Problem:
Search the records for the string "sequence". Copy each line where it occurs.
BEGIN Given entries
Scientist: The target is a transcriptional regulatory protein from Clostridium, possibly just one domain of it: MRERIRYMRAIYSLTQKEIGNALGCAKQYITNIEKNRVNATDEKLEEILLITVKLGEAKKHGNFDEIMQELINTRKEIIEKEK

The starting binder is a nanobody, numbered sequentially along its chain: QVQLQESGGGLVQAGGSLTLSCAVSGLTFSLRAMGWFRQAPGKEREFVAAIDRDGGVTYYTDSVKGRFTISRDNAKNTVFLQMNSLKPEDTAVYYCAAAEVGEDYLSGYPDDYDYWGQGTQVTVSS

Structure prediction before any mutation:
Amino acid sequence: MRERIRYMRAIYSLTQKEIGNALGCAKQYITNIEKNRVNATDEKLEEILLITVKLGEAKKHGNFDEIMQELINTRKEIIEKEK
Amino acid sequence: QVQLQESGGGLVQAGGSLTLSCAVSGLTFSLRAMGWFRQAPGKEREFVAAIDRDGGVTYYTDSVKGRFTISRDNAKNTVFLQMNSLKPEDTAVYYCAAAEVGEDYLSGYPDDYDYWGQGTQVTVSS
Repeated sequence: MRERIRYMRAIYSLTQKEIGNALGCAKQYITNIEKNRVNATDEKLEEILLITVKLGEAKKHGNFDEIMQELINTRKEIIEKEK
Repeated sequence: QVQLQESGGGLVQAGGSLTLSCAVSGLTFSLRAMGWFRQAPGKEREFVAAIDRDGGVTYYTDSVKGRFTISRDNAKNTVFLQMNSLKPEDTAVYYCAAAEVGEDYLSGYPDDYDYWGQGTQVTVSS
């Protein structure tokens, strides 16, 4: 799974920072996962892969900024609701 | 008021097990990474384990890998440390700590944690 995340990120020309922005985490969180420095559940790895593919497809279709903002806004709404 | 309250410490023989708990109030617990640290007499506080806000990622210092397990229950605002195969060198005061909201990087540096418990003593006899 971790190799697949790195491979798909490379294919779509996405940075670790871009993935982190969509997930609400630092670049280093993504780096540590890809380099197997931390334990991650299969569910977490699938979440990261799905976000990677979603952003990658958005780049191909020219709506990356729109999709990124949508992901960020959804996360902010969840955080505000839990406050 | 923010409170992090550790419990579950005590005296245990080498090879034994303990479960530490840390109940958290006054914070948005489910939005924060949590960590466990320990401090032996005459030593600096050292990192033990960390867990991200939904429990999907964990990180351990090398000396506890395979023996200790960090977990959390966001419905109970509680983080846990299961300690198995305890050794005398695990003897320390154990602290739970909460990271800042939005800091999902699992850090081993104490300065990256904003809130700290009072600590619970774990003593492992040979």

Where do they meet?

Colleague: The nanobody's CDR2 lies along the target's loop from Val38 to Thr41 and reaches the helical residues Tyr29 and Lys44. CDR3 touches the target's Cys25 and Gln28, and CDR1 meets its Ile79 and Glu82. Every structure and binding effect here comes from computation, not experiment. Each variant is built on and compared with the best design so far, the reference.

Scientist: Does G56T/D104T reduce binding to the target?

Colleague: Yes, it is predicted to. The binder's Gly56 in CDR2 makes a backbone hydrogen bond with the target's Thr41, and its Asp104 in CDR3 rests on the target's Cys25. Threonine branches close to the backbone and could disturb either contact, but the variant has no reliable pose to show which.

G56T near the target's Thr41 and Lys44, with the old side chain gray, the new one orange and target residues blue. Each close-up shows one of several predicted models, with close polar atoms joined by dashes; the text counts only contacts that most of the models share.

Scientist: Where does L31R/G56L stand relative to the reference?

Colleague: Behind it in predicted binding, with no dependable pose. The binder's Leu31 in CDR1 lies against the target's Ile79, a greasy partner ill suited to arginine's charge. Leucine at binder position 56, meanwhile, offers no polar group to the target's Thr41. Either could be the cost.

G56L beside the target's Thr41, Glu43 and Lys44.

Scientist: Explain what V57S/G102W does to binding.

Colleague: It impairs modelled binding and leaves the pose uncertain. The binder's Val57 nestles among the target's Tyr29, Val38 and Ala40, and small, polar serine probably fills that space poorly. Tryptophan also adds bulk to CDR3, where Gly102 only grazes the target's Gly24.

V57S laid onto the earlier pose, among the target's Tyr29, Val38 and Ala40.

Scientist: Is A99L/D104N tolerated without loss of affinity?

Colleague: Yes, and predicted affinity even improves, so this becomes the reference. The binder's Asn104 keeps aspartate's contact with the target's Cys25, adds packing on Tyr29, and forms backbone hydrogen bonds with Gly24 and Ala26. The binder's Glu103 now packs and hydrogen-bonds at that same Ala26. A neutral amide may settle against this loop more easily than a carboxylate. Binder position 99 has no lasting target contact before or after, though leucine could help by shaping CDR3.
END Given entries
BEGIN Given entries
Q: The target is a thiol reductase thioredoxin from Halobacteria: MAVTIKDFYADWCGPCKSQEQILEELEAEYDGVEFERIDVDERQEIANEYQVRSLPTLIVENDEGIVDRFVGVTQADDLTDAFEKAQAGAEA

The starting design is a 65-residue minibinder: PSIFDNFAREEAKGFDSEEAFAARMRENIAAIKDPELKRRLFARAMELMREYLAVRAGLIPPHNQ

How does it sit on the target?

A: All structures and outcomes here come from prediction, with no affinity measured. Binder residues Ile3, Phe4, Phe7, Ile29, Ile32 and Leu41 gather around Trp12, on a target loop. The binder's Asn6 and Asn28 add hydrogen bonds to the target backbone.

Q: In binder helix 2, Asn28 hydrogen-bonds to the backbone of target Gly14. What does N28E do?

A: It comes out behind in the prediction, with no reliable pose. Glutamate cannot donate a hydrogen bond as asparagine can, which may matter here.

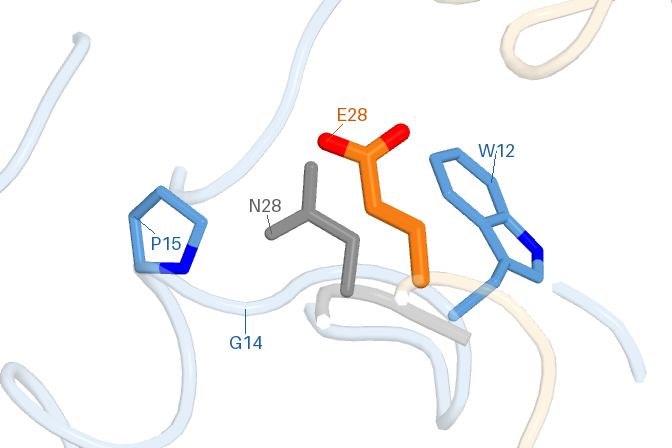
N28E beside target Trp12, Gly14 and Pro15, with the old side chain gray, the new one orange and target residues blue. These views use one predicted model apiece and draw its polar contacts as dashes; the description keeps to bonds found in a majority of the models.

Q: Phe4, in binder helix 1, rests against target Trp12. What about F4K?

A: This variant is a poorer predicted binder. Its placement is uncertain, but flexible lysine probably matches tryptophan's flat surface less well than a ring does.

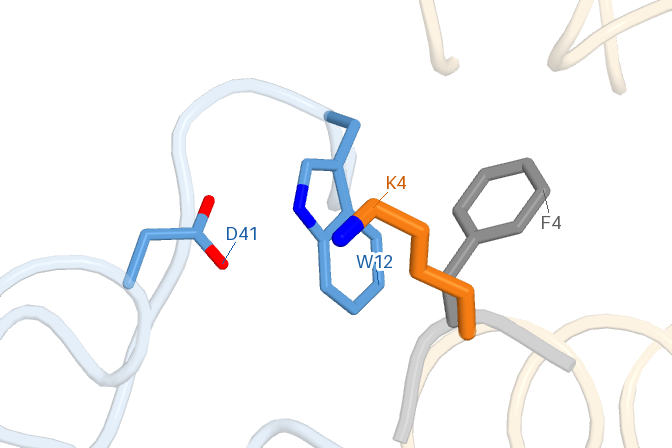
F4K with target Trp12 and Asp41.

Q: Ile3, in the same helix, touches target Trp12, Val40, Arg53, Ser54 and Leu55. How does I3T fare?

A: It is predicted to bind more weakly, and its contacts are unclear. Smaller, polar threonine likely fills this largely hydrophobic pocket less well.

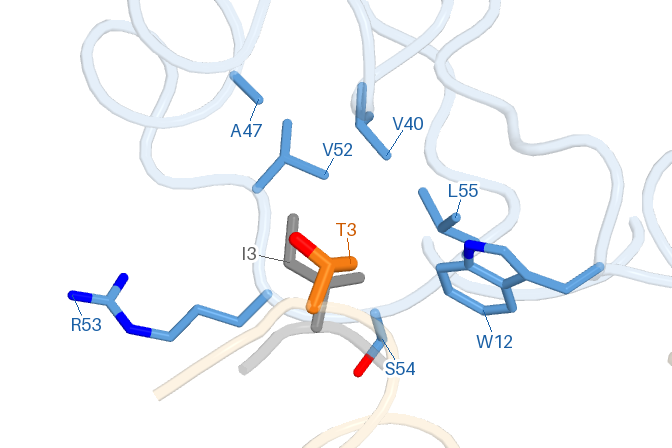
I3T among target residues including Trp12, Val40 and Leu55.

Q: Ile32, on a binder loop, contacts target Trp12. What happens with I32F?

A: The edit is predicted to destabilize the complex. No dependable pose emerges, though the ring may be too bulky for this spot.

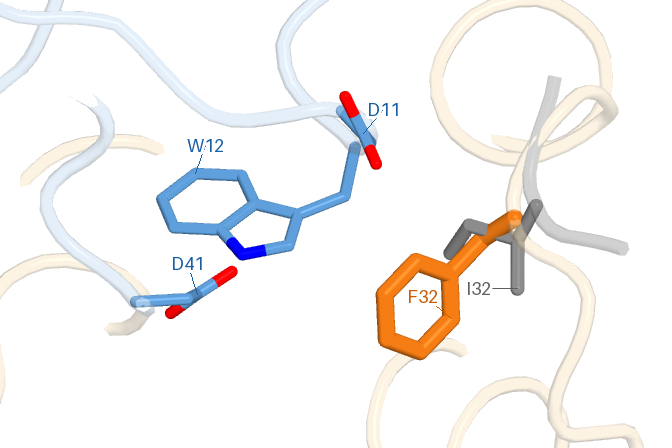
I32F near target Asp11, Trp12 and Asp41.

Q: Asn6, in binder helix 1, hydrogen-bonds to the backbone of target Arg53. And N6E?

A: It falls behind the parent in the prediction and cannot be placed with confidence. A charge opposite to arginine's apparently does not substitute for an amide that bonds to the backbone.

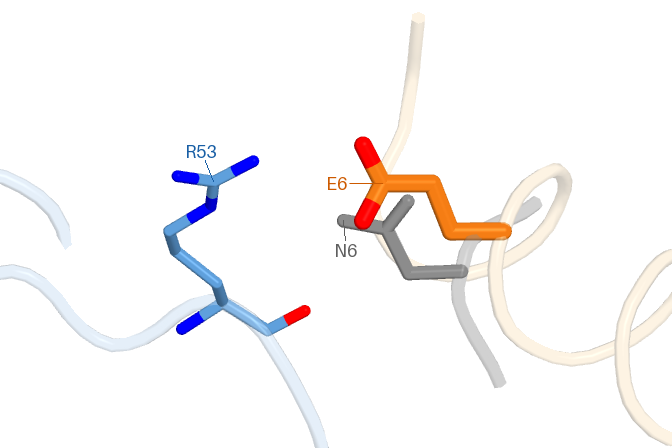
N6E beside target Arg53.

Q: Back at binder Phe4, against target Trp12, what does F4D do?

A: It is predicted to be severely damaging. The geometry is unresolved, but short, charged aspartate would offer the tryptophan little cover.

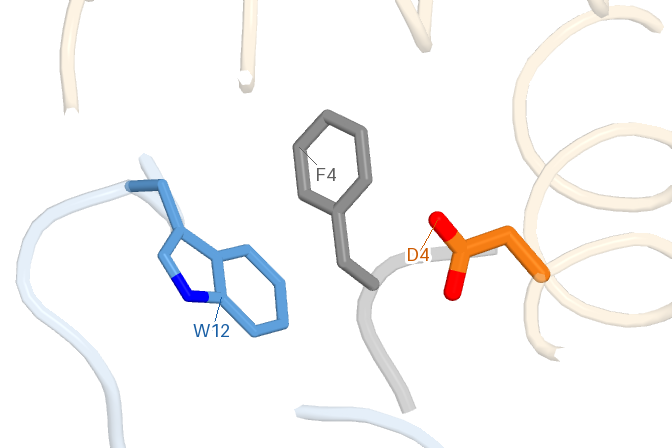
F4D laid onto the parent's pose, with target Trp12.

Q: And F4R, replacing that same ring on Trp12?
END Given entries
BEGIN Given entries
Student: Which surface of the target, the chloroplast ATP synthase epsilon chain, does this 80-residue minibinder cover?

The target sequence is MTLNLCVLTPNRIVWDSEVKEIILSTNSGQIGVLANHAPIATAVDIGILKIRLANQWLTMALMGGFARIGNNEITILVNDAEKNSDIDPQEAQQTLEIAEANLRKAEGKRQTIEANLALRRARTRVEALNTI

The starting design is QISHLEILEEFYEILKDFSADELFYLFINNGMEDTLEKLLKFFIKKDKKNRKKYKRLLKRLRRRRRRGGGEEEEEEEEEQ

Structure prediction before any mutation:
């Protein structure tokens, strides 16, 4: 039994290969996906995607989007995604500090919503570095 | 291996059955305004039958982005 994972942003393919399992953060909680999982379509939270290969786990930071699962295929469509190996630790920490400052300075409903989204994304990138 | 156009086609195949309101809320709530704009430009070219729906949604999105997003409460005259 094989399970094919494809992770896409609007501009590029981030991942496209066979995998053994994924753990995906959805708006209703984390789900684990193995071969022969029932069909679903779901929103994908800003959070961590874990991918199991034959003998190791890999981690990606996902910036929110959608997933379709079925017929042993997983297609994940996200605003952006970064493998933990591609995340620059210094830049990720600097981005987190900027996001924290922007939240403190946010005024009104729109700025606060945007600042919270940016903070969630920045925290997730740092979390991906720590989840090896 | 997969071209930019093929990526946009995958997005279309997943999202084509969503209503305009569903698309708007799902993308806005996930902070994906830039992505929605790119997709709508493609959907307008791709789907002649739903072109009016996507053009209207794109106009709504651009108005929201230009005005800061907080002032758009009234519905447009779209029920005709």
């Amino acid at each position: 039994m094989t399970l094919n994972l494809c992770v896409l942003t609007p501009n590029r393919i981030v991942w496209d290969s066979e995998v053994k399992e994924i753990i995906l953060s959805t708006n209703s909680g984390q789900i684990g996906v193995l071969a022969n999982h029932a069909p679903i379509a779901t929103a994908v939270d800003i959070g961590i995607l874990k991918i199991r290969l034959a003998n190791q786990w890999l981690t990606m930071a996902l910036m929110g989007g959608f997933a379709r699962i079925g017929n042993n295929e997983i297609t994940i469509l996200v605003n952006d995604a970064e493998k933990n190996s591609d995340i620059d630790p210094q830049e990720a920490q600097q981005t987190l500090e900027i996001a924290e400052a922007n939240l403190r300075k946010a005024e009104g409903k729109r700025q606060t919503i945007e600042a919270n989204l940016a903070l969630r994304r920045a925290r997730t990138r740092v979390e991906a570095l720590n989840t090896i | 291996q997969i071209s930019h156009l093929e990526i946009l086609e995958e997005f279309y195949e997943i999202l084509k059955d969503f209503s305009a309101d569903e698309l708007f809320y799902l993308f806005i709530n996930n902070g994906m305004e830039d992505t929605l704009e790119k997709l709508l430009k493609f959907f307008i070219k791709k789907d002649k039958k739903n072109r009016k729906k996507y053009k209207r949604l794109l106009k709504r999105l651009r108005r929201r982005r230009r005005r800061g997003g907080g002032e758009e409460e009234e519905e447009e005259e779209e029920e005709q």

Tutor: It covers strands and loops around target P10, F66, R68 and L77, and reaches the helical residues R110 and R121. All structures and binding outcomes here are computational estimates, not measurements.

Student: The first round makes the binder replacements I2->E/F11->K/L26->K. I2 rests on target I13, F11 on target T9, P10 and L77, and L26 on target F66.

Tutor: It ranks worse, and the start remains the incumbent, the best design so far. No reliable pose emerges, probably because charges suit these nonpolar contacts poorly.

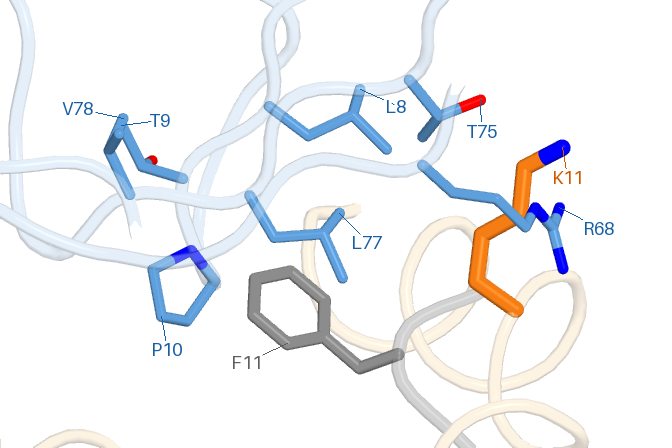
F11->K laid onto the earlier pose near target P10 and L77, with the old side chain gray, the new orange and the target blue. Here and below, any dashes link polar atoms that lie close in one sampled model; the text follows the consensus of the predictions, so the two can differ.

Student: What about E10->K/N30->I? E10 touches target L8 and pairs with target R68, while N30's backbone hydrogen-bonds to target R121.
END Given entries
Solution:
Amino acid sequence: MRERIRYMRAIYSLTQKEIGNALGCAKQYITNIEKNRVNATDEKLEEILLITVKLGEAKKHGNFDEIMQELINTRKEIIEKEK
Amino acid sequence: QVQLQESGGGLVQAGGSLTLSCAVSGLTFSLRAMGWFRQAPGKEREFVAAIDRDGGVTYYTDSVKGRFTISRDNAKNTVFLQMNSLKPEDTAVYYCAAAEVGEDYLSGYPDDYDYWGQGTQVTVSS
Repeated sequence: MRERIRYMRAIYSLTQKEIGNALGCAKQYITNIEKNRVNATDEKLEEILLITVKLGEAKKHGNFDEIMQELINTRKEIIEKEK
Repeated sequence: QVQLQESGGGLVQAGGSLTLSCAVSGLTFSLRAMGWFRQAPGKEREFVAAIDRDGGVTYYTDSVKGRFTISRDNAKNTVFLQMNSLKPEDTAVYYCAAAEVGEDYLSGYPDDYDYWGQGTQVTVSS
The target sequence is MTLNLCVLTPNRIVWDSEVKEIILSTNSGQIGVLANHAPIATAVDIGILKIRLANQWLTMALMGGFARIGNNEITILVNDAEKNSDIDPQEAQQTLEIAEANLRKAEGKRQTIEANLALRRARTRVEALNTI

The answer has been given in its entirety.